The medial temporal lobe (MTL) plays an important role in memory. The study discussed in this article examines how cell activity patterns transform visual information into long-term memory memories such as faces. The question of how this happens has plagued neuroscientists for decades. Evidence comes from electron physiology and lesion studies in monkeys. This shows that there is a hierarchical organization along the ventral visual pathway from the visual cortex V1 to the inferior temporal cortex (IT). Visual stimuli come in through this way and are processed and stored. How this information is exactly presented in there, remains a mystery.

Hypotheses

Two ideas for this representation have been drawn up based on two visions:

• Idea 1: The "distribution population coding" vision states that a stimulus is represented by the activity of a large number of neuron combinations. Each neuron stands for a certain figure.

• Idea 2: The “sparse coding” vision states that a perception is represented by smaller neuron combinations, of neurons that respond specifically to specific figures, objects and concepts. Because of this, neuron scientists thought that one neuron corresponds to an object or person, regardless of how this was observed. These cells were called grandmother cells. The question is whether these cells exist at all?

Neurons in IT and MTL

The IT sends information to the MTL. It is important to know that the MTL is not a homogeneous structure with a single function. Neurons in the MTL respond selectively when composing gender and facial expression on photos and in real life with both acquaintances and strangers. This combination of selectivity leads to an explicit representation in which a single cell can serve as an indicator to see which person is being depicted.

These cells resemble grandmother cells, but it is impossible that only one cell responds. In any case, it is even more unbelievable that you can find this cell. In addition, the cell may respond to several people, because in one study you cannot visit all the people in the world. It has been proven that some units fire at several people. Finally, theoretical findings estimate that each unit must have 50-150 cells to distinguish between people. 

It is important to investigate whether these abstract cells can also be found in animal species. In rats, these abstract cells would be expected to be located in the neocortical areas for object recognition, such as the IT cortex. However, it is very difficult to detect such a group of firing neurons.

Research with learning tasks showed that after an unsupervised learning task, the previously random-firing neuron units became units that simultaneously fire at one object from the learning task. In this way this object or individual would be recognized. Most of these units respond uniquely to a single individual.

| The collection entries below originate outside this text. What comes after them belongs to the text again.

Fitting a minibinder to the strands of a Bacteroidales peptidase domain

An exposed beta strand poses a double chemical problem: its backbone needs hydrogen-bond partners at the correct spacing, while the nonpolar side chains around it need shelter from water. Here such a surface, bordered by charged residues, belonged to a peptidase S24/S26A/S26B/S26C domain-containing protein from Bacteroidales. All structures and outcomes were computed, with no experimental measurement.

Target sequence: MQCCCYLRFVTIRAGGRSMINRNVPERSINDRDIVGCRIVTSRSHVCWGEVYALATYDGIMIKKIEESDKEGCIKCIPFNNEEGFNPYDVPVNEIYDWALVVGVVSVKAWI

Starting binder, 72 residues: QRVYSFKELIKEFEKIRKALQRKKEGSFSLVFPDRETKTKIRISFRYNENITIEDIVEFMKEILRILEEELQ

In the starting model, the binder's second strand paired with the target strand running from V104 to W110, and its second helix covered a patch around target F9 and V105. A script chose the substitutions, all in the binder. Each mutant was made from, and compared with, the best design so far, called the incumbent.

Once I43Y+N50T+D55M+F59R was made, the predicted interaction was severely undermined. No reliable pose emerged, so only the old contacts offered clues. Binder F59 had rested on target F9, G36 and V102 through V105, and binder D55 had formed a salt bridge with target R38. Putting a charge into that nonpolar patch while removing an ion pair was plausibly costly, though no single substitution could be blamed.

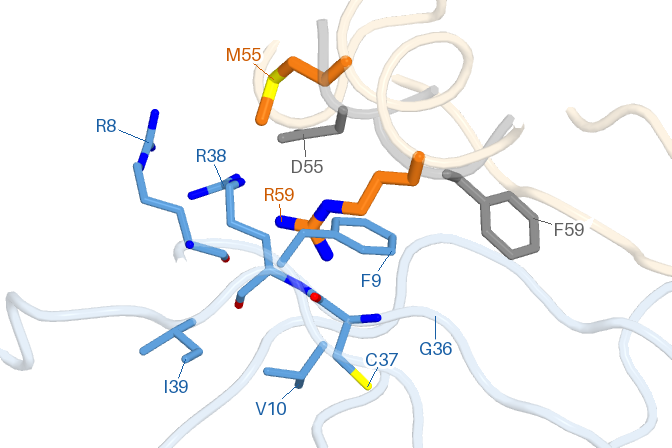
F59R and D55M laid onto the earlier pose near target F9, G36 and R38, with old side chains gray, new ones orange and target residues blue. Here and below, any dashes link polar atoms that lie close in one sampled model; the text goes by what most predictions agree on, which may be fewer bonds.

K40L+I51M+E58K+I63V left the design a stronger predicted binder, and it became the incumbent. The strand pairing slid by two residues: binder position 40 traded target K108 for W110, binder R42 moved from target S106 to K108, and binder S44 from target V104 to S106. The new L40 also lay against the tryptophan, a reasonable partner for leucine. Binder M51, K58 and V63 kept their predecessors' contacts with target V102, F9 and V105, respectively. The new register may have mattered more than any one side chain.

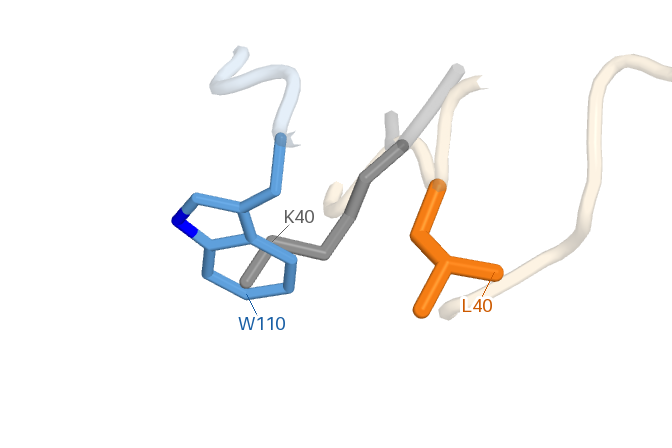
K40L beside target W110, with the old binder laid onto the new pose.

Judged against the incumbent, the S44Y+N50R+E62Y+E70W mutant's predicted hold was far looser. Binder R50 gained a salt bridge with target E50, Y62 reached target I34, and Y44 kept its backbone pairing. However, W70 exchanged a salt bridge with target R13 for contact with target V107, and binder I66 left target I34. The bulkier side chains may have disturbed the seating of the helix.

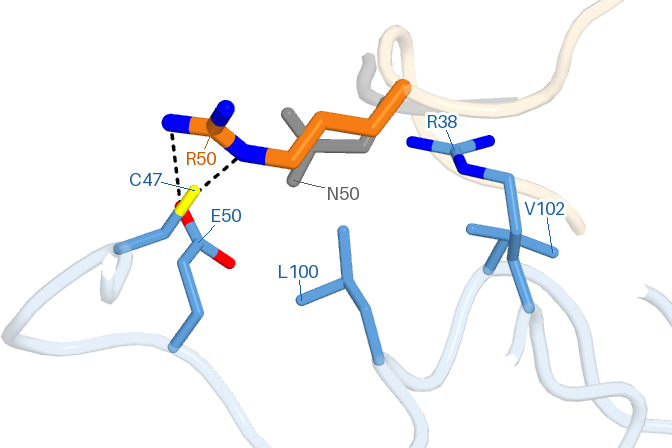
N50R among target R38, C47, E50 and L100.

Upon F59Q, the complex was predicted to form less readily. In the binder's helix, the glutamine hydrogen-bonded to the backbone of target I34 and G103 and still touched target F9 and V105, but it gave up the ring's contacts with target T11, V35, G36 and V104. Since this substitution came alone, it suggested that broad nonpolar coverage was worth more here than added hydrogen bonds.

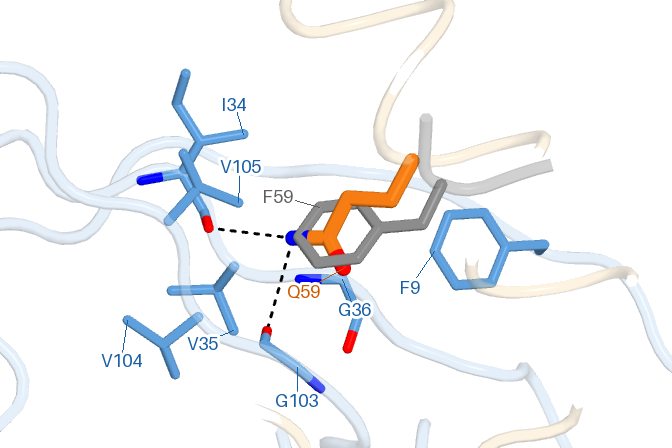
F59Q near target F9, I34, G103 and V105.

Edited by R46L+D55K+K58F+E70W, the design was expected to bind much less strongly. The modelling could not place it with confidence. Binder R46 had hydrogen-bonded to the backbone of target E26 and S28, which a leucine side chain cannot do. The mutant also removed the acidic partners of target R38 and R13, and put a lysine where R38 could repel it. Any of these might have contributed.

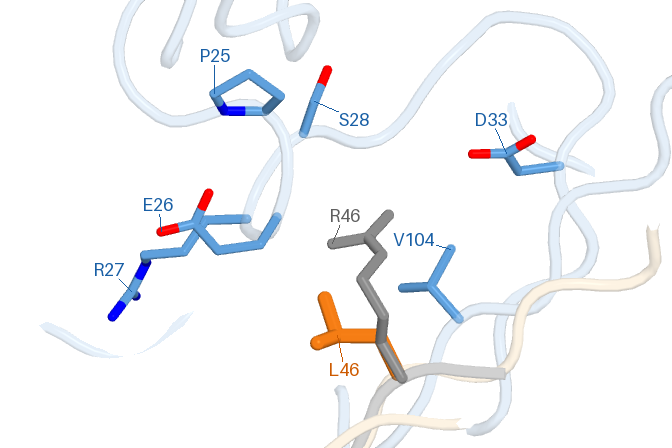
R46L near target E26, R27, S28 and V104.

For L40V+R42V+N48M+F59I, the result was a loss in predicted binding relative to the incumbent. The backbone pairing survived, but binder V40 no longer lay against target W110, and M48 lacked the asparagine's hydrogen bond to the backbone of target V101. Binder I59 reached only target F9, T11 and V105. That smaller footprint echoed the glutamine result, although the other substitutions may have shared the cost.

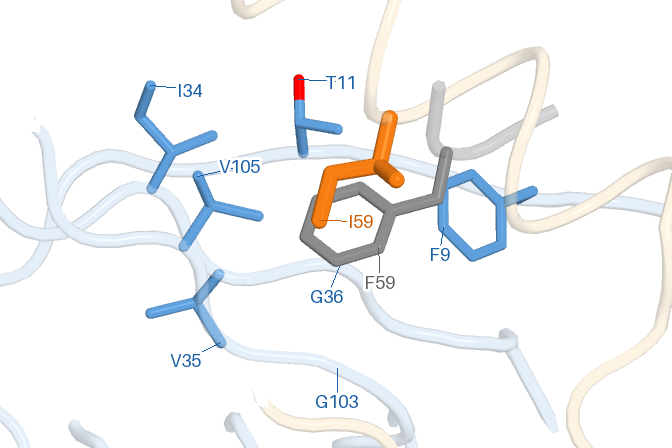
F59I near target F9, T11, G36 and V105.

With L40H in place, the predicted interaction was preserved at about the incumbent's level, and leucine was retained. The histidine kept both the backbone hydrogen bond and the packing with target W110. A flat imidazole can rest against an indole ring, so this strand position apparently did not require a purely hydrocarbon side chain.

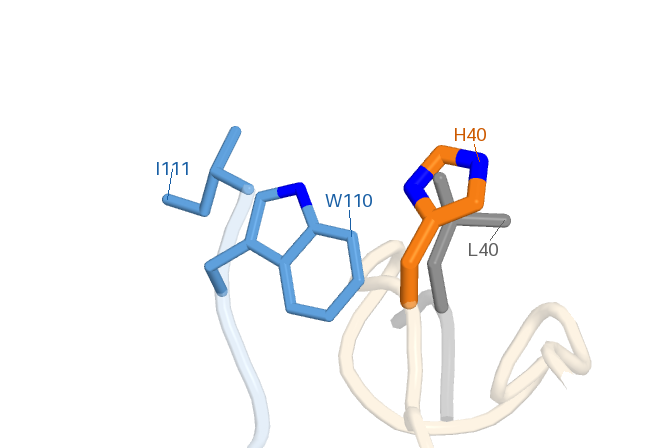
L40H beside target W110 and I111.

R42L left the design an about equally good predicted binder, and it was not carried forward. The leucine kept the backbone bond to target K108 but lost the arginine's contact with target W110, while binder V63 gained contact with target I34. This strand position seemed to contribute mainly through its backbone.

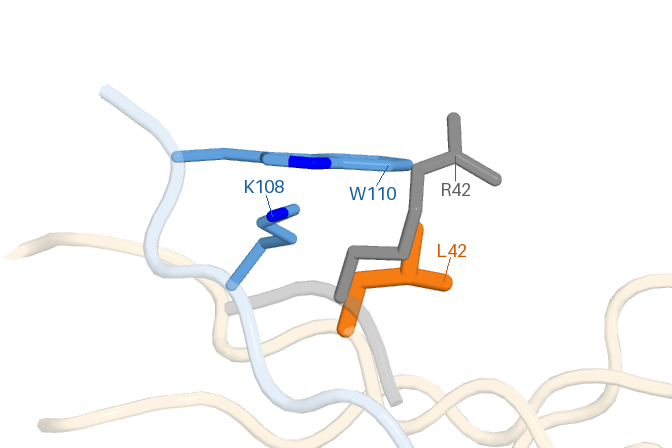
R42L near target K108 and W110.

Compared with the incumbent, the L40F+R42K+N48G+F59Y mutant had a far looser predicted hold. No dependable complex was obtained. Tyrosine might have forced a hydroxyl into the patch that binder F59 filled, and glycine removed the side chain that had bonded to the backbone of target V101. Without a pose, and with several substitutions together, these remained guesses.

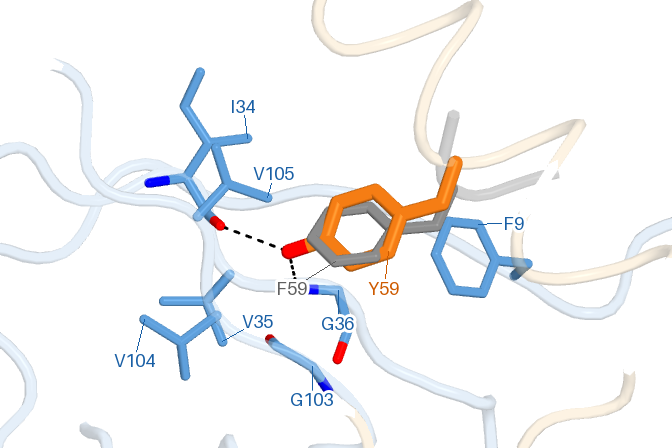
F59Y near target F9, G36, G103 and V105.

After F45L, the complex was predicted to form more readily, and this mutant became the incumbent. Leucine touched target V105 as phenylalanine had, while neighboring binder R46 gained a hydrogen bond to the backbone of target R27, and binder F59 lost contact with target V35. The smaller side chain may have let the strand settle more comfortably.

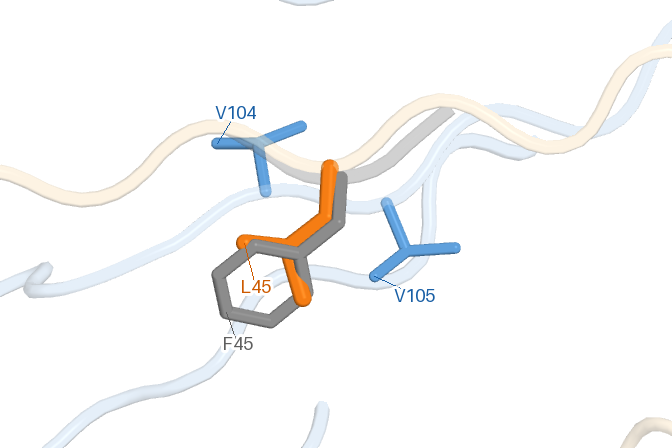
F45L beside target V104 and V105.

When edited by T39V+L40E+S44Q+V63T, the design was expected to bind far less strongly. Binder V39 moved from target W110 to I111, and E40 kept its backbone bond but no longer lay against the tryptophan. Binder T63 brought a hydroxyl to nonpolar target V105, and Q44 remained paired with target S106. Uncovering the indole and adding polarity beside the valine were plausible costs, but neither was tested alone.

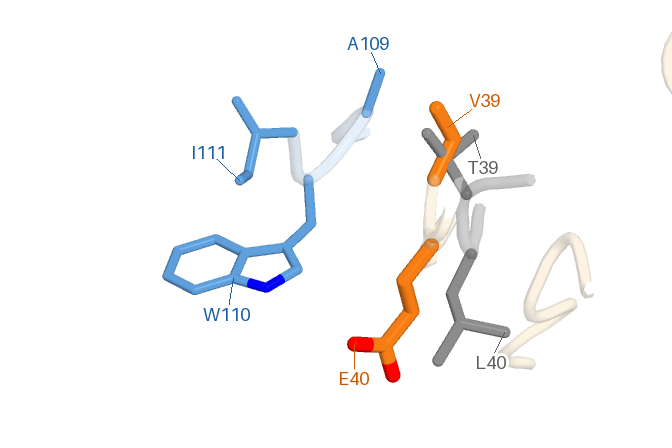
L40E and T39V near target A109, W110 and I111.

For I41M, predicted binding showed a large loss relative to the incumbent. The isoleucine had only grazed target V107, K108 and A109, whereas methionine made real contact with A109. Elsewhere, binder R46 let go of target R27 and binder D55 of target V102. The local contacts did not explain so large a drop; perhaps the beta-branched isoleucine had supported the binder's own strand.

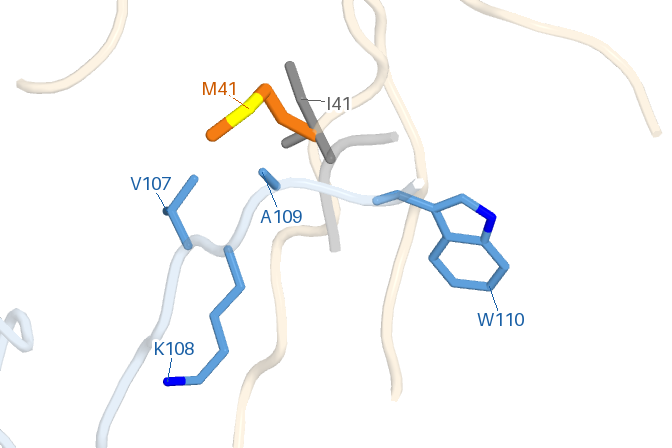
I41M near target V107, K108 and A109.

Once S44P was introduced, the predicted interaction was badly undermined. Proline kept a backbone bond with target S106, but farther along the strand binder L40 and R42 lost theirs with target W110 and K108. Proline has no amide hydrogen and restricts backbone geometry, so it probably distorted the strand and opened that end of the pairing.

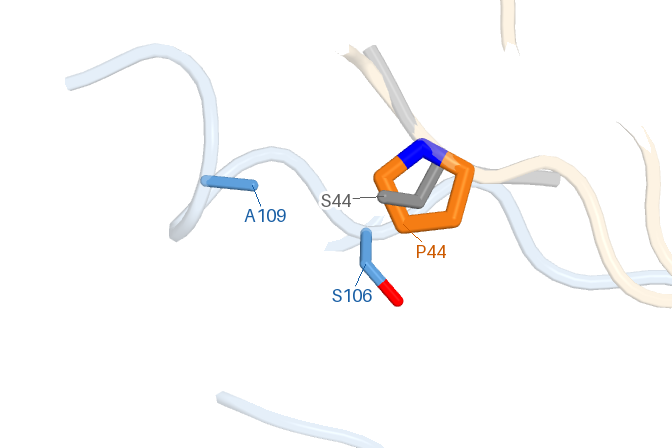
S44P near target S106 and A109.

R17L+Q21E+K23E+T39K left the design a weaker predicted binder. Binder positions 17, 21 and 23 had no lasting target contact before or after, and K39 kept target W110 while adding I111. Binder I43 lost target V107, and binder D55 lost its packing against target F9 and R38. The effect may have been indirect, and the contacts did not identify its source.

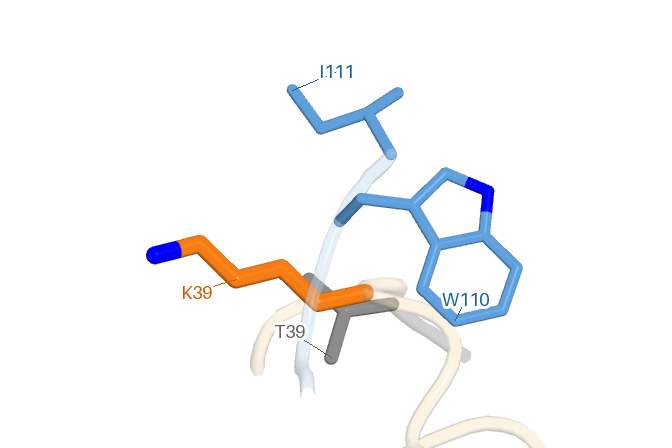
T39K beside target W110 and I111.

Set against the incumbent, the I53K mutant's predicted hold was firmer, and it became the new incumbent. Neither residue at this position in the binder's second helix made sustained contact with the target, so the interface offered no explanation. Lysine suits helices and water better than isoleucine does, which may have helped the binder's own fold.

The findings of neurological patients showed that the MTL is not necessary for visual recognition. The hippocampal rhinal system is involved in long-term declarative memory. The MTL cells, described in the previous sections, connect visual perception to memory. So they do not really provide recognition. Recognition happens after about 130 ms, while the units (from the previous section) only started firing at a certain stimulus between 250-350 ms.

If the MTL is involved in memory, it is likely that these neurons do not know all the differences within visual details. The existence of category cells such as the units (which respond to individuals) corresponds to the vision that they encode aspects of the meaning we have of a stimulus that we want to remember. These cells are probably also involved in learning associations. These units are therefore not grandmother cells.